### What you are asked to do
Look for "sequence" in each line of the records, and copy the lines that have it.

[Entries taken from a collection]

★ ★ ★

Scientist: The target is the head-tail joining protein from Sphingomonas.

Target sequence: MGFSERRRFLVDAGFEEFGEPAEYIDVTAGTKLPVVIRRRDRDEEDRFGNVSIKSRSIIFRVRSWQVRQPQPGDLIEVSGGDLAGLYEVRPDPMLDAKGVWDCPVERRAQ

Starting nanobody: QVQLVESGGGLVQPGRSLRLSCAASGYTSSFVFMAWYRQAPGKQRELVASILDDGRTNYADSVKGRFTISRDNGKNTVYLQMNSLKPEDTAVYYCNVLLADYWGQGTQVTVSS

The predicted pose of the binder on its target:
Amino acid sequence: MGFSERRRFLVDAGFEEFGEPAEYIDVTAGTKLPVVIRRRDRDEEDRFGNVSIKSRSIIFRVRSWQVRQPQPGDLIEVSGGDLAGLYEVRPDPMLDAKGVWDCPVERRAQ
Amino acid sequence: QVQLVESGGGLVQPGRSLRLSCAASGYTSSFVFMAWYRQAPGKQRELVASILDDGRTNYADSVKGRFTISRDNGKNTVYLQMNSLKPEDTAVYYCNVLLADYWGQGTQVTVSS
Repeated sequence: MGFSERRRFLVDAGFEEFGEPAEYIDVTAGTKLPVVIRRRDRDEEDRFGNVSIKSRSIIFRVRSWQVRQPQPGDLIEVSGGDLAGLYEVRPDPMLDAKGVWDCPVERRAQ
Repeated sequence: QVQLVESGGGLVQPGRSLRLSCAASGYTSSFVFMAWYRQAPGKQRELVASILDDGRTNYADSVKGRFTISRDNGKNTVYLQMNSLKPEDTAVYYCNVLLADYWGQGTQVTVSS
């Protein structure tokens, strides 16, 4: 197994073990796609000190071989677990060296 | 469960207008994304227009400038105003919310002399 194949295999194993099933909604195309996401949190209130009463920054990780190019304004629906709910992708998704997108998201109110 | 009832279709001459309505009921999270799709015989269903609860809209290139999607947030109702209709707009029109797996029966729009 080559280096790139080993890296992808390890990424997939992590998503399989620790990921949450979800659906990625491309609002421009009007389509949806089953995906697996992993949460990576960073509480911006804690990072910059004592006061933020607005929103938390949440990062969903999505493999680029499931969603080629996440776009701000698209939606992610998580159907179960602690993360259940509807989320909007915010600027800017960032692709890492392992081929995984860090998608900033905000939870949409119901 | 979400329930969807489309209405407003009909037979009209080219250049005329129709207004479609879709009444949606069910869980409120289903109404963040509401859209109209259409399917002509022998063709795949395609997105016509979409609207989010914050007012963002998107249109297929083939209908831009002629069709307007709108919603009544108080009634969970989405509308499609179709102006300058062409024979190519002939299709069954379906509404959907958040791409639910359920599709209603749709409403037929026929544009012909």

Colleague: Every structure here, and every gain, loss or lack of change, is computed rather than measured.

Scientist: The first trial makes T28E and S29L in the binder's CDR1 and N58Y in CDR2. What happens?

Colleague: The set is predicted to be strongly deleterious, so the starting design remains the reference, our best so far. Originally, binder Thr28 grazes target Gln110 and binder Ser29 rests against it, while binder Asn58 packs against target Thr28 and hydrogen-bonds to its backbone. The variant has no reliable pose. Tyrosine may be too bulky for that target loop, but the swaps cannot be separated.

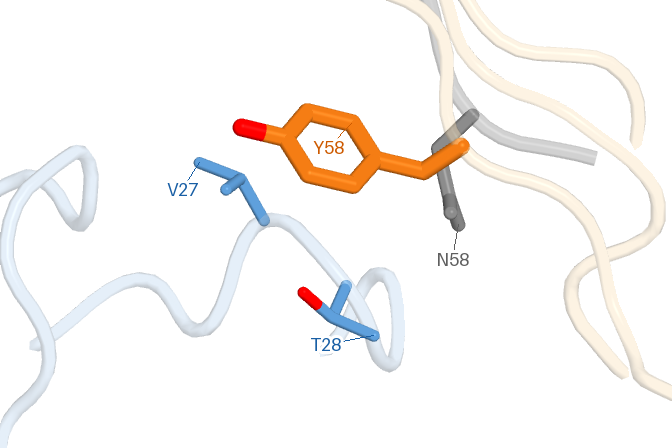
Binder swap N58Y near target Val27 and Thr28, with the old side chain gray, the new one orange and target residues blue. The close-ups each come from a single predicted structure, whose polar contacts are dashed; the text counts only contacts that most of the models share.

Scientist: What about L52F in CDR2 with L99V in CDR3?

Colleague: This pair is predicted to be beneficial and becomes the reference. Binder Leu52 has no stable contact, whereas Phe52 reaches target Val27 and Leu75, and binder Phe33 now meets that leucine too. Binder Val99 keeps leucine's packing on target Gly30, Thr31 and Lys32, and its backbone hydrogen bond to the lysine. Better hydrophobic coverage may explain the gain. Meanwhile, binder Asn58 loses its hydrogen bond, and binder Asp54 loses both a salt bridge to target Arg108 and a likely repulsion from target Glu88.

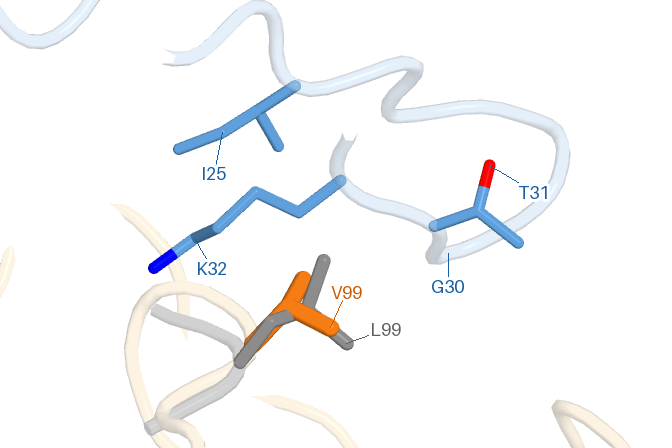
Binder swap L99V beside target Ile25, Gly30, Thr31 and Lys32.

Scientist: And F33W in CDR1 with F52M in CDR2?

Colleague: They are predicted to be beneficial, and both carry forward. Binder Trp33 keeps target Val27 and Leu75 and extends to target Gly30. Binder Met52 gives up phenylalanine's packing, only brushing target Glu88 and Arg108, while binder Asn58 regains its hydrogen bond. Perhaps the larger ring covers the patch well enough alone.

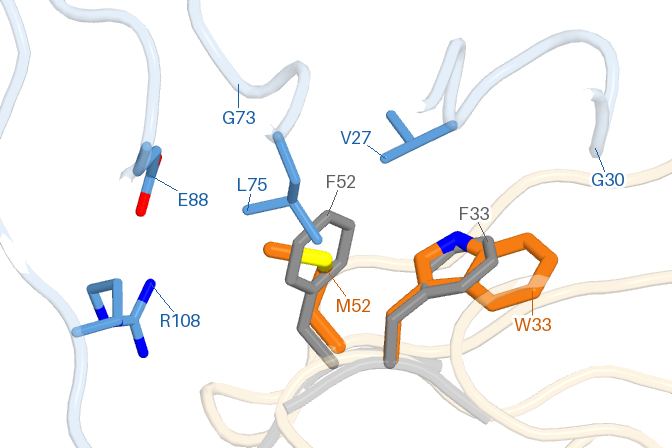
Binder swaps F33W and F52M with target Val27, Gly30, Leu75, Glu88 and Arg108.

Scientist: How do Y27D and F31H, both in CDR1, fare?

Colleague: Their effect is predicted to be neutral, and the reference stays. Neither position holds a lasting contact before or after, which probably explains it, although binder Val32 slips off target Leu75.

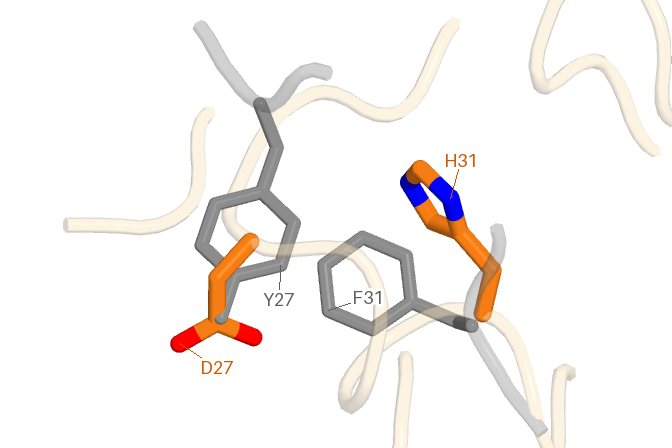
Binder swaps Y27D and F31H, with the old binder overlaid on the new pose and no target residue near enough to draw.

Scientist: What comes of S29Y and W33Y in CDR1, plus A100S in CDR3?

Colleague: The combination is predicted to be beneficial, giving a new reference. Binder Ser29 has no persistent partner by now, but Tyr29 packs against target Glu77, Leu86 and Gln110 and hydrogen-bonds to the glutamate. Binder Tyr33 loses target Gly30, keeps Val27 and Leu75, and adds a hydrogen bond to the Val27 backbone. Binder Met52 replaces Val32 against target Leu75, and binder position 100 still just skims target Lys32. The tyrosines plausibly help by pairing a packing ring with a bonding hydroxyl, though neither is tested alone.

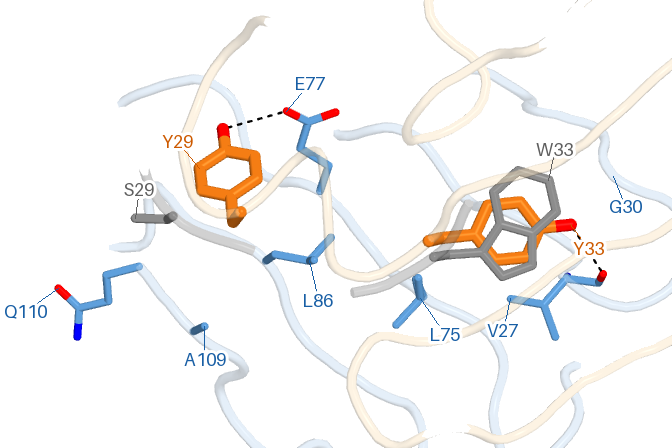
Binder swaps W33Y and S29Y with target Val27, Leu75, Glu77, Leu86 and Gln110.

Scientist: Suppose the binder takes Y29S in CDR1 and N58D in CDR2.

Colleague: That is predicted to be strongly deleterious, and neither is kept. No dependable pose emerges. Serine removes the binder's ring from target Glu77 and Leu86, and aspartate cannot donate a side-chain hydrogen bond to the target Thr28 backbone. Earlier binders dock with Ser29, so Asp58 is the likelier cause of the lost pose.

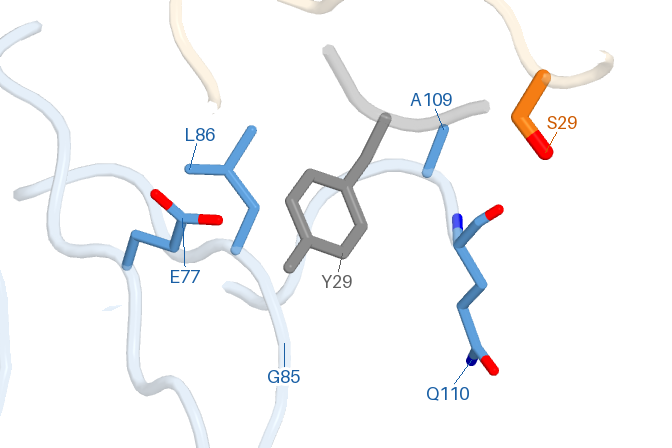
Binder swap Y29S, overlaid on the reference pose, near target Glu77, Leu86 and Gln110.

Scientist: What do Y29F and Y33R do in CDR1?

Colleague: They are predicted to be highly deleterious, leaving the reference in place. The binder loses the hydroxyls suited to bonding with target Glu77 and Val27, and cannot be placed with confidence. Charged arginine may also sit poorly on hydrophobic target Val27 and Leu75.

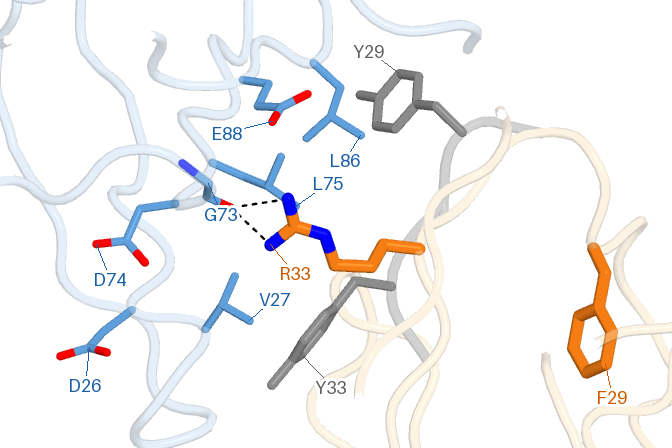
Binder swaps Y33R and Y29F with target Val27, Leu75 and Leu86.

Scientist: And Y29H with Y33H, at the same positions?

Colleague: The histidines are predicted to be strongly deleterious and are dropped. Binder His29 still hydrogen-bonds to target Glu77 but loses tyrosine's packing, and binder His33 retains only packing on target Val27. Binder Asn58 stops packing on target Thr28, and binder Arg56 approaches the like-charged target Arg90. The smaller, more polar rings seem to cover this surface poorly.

★ ★ ★

### Exercise answer
Target sequence: MGFSERRRFLVDAGFEEFGEPAEYIDVTAGTKLPVVIRRRDRDEEDRFGNVSIKSRSIIFRVRSWQVRQPQPGDLIEVSGGDLAGLYEVRPDPMLDAKGVWDCPVERRAQ
Amino acid sequence: MGFSERRRFLVDAGFEEFGEPAEYIDVTAGTKLPVVIRRRDRDEEDRFGNVSIKSRSIIFRVRSWQVRQPQPGDLIEVSGGDLAGLYEVRPDPMLDAKGVWDCPVERRAQ
Amino acid sequence: QVQLVESGGGLVQPGRSLRLSCAASGYTSSFVFMAWYRQAPGKQRELVASILDDGRTNYADSVKGRFTISRDNGKNTVYLQMNSLKPEDTAVYYCNVLLADYWGQGTQVTVSS
Repeated sequence: MGFSERRRFLVDAGFEEFGEPAEYIDVTAGTKLPVVIRRRDRDEEDRFGNVSIKSRSIIFRVRSWQVRQPQPGDLIEVSGGDLAGLYEVRPDPMLDAKGVWDCPVERRAQ
Repeated sequence: QVQLVESGGGLVQPGRSLRLSCAASGYTSSFVFMAWYRQAPGKQRELVASILDDGRTNYADSVKGRFTISRDNGKNTVYLQMNSLKPEDTAVYYCNVLLADYWGQGTQVTVSS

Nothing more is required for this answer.